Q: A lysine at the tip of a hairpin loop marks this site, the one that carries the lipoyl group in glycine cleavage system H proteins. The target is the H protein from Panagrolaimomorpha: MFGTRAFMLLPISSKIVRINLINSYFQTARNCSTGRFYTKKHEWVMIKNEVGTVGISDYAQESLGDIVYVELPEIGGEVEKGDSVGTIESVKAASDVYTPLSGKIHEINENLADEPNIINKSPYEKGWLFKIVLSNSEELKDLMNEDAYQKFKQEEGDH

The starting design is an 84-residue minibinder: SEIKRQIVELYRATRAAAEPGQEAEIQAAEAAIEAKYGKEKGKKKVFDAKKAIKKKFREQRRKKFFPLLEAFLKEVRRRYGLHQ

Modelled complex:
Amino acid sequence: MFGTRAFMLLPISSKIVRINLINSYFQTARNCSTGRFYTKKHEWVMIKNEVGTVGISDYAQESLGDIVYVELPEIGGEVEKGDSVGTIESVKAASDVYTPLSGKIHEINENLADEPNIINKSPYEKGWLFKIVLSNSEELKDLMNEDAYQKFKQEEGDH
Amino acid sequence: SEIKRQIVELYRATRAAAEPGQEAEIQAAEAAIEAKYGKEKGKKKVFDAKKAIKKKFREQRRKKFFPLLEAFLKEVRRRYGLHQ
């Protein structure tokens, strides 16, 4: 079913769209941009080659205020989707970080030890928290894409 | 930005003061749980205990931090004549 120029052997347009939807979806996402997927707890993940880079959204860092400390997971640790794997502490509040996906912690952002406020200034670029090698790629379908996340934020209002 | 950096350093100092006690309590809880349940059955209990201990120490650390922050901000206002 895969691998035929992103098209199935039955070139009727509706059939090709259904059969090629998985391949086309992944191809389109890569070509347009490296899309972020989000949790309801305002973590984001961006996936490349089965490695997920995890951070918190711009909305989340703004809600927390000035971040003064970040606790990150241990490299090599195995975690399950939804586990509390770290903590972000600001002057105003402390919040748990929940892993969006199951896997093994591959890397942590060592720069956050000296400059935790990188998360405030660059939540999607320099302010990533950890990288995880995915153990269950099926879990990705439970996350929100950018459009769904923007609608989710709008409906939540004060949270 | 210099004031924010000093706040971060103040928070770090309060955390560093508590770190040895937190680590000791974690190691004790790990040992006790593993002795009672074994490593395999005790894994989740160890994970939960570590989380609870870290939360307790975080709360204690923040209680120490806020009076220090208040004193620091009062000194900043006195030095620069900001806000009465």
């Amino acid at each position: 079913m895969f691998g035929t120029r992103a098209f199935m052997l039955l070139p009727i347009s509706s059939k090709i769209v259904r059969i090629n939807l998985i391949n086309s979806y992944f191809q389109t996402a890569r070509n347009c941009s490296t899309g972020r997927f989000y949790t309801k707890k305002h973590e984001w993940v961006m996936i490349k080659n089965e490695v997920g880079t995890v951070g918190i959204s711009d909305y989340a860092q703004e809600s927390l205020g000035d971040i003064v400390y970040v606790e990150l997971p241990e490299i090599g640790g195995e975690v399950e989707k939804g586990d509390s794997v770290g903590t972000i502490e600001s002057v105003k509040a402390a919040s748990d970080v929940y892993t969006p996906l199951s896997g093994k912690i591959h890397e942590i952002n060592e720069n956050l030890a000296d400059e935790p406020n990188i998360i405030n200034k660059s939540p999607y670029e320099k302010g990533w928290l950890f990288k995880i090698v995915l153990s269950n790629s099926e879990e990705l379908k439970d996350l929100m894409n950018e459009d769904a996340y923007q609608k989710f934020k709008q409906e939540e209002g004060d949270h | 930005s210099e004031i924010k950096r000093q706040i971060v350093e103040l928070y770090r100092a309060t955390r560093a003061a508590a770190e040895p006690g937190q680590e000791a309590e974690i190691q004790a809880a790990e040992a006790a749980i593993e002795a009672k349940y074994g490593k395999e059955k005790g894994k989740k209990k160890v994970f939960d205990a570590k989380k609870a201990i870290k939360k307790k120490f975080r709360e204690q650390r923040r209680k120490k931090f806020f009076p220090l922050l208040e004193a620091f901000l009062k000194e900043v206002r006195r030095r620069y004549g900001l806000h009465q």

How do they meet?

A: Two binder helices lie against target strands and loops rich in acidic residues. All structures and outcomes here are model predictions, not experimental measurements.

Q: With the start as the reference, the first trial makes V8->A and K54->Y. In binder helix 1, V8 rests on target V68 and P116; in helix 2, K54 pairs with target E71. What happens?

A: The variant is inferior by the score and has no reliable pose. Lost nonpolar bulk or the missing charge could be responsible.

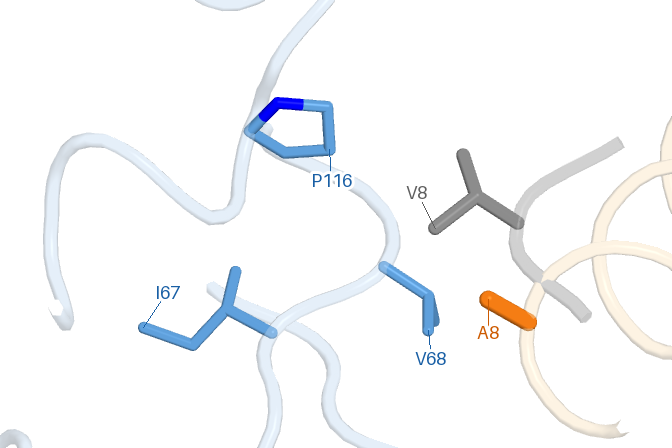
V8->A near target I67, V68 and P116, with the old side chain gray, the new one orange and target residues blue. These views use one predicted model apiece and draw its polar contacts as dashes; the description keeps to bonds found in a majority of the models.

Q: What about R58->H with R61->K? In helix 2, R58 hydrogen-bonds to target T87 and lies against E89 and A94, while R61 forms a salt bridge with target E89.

____

* [Activity]: All lines with the word "residues" should be copied from the material above.

* [Task answer]:
A: Two binder helices lie against target strands and loops rich in acidic residues. All structures and outcomes here are model predictions, not experimental measurements.
V8->A near target I67, V68 and P116, with the old side chain gray, the new one orange and target residues blue. These views use one predicted model apiece and draw its polar contacts as dashes; the description keeps to bonds found in a majority of the models.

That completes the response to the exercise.